The ground rushed at him as he neared the landing ramp, the journey of an eternity coming to an end. He braced himself for the impact, pulling the handlebars down just so he could land both wheels at the same time. Emily was still screaming in her shrill as voice as he accommodated the drop in speed from the jump into the amount of throttle he kept her at. Having done this for years, he knew how to estimate, so when the wheels hit the dirt he’d smoothly pull away and then slow down. If he had landed short, Emily would have been wrecked and he slid down the ramp at breakneck speed. Further back, he would have landed heavily on the foam cubes, which he would’ve counted as a shameful failure. Injuries were not disregarded in this situation either.

Like a lover’s arms, the ground welcomed him softly, just barely. He was bare inches from the lip of the ramp. At a hundred kilometres per hour, he sped down the ramp, softly squeezing the brakes and easing Emily to a stop. The adrenaline started fading away and the fear of the jump finally hit him. Breathless, his heart racing and goosebumps from head to toe, he managed to come to a stop after a lazy circle at the base of the ramp.

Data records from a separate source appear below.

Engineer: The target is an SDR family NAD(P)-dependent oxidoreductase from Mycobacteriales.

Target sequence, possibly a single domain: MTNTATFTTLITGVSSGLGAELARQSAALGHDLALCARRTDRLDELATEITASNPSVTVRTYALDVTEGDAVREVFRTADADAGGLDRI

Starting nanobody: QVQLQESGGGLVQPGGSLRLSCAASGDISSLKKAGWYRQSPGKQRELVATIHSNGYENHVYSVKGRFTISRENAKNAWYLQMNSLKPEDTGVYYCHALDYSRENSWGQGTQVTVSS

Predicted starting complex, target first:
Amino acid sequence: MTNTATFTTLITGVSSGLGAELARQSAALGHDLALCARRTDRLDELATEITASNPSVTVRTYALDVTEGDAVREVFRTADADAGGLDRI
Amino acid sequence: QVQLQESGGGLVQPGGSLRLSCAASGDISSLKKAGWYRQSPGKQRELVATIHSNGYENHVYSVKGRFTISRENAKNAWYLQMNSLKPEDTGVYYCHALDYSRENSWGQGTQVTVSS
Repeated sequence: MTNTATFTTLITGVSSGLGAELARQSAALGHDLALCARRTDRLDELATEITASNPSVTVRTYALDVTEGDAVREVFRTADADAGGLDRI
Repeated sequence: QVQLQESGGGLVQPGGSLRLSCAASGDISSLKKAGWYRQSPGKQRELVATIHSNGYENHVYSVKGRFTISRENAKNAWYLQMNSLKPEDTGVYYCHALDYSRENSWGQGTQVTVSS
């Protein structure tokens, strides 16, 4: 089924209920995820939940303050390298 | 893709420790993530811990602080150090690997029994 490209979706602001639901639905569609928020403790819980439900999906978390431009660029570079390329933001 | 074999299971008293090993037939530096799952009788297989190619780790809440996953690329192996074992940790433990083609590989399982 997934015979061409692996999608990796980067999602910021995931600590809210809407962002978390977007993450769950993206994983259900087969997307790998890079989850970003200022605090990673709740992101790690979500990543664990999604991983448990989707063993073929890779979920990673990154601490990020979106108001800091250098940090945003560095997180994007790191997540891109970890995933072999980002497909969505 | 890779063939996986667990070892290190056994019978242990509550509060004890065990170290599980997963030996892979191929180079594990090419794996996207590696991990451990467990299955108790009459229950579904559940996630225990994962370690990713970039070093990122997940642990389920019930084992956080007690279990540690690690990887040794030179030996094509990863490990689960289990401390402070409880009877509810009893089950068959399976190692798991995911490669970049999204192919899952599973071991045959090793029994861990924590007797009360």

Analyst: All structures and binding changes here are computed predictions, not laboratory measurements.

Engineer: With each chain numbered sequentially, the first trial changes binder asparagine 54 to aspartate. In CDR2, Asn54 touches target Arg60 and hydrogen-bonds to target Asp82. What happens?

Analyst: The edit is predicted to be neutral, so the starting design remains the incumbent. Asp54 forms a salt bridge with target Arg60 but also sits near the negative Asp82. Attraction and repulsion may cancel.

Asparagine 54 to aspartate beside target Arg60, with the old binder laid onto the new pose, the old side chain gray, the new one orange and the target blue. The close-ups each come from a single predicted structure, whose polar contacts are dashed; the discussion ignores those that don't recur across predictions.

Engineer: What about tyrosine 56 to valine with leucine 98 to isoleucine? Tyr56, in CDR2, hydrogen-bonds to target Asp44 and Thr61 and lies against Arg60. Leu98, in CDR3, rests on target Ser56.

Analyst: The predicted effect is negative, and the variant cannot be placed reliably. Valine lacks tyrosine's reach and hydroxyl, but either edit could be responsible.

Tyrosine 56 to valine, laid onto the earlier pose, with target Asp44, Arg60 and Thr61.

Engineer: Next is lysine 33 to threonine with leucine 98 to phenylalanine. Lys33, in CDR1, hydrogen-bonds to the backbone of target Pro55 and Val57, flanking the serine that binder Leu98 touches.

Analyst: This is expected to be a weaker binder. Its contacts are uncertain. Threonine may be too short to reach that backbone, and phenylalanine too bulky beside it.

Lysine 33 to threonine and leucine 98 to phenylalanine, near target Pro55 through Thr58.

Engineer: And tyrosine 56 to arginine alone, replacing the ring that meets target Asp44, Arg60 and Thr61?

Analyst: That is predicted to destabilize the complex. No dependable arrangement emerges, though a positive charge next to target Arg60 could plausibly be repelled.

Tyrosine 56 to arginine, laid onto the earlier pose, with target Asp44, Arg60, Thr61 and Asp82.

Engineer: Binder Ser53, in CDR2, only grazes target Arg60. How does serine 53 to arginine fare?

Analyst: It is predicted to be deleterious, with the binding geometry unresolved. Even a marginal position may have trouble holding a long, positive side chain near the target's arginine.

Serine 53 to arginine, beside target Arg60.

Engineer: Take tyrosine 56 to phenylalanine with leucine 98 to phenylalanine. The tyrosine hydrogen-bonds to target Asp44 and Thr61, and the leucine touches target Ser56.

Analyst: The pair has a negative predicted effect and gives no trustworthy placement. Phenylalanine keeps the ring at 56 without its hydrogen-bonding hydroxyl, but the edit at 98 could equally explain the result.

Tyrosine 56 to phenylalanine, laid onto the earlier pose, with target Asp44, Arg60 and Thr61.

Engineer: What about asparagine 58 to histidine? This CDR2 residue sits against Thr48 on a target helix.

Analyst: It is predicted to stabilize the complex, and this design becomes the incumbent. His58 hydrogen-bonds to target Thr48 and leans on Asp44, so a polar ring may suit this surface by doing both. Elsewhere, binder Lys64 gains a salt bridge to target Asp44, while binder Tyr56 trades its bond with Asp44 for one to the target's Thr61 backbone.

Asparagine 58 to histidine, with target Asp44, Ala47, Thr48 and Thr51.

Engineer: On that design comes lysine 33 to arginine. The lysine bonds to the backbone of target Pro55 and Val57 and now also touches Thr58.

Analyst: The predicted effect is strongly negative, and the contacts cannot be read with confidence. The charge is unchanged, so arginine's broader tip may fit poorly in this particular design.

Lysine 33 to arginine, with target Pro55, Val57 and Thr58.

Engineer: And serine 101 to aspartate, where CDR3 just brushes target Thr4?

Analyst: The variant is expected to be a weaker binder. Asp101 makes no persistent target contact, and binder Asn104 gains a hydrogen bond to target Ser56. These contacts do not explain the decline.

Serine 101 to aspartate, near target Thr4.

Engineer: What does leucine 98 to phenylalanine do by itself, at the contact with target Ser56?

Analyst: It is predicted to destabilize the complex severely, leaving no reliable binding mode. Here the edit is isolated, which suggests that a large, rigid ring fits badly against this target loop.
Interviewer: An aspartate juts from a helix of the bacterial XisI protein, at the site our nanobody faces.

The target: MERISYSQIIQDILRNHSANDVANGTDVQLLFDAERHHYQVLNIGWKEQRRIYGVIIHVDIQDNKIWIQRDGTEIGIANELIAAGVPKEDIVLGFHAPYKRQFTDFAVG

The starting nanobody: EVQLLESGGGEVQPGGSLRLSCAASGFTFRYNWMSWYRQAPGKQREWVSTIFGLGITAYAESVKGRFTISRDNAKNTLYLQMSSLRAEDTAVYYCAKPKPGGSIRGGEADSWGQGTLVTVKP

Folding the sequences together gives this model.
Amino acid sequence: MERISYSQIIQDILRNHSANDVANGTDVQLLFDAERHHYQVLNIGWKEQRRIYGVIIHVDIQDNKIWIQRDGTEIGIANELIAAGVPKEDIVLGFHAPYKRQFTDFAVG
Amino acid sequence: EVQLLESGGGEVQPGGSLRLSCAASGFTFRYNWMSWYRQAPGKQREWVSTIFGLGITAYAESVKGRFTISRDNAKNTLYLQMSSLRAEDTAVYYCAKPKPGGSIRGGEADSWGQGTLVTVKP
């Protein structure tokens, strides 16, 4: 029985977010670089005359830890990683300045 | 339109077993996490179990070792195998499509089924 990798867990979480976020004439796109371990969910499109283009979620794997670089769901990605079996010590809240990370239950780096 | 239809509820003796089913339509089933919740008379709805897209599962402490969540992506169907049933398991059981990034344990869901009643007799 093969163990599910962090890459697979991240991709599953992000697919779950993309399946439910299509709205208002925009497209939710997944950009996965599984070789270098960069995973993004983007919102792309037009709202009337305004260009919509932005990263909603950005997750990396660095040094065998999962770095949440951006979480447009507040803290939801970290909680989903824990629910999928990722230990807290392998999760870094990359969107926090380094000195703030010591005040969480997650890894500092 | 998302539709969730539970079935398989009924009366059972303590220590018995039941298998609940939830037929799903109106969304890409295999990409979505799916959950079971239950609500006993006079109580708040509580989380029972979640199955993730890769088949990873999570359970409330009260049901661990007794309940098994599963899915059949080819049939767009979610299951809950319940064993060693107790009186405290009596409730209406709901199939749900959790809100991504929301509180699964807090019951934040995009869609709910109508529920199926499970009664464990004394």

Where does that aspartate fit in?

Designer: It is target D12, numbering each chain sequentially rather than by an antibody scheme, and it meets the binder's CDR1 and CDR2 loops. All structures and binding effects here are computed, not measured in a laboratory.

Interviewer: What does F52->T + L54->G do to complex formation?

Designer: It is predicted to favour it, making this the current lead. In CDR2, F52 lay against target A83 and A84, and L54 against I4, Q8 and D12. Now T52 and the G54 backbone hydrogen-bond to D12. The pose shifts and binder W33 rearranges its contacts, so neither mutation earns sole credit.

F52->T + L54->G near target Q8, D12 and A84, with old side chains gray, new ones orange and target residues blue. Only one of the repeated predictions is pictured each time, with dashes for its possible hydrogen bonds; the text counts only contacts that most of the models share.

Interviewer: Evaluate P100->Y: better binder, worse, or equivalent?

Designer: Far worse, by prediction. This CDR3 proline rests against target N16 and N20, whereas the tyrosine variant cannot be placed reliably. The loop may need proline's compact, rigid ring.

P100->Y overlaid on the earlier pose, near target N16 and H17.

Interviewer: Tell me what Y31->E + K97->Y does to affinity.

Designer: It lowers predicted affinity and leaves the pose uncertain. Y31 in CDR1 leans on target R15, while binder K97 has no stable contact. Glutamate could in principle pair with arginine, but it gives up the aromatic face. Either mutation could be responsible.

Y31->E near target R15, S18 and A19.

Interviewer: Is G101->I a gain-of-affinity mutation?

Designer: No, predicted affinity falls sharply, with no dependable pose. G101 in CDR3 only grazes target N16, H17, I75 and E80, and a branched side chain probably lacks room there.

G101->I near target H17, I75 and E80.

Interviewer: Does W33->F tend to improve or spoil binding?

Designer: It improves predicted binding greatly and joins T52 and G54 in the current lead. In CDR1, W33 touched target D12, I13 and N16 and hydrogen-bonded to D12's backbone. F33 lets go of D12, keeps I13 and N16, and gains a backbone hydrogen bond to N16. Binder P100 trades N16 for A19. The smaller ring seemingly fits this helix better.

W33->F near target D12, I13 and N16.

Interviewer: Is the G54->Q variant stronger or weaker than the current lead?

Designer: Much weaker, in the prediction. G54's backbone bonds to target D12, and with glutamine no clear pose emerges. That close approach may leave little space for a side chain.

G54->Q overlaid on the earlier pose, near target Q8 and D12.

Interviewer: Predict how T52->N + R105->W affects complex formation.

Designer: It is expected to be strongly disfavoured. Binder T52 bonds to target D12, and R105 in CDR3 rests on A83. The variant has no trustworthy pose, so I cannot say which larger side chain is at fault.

He slipped off his helmet off as soon as he shut Emily down, deep heaving breaths to help him calm down again. The slight applause from his team slowly died down as each member went on with their responsibilities. A mechanic came and helped him off the bike, taking away Emily to double check on her suspensions and to make adjustments if necessary. The biker walked around, and then back to the top of the landing ramp. He needed to see for himself exactly how far he had come. At the top, he looked across the abyss, smiled to himself, and then walked back down again. He was satisfied.

His doctor once told him that the unhealthiest thing he could do was scratch his eyes dry. Obviously, he begged to differ. Behind him was death.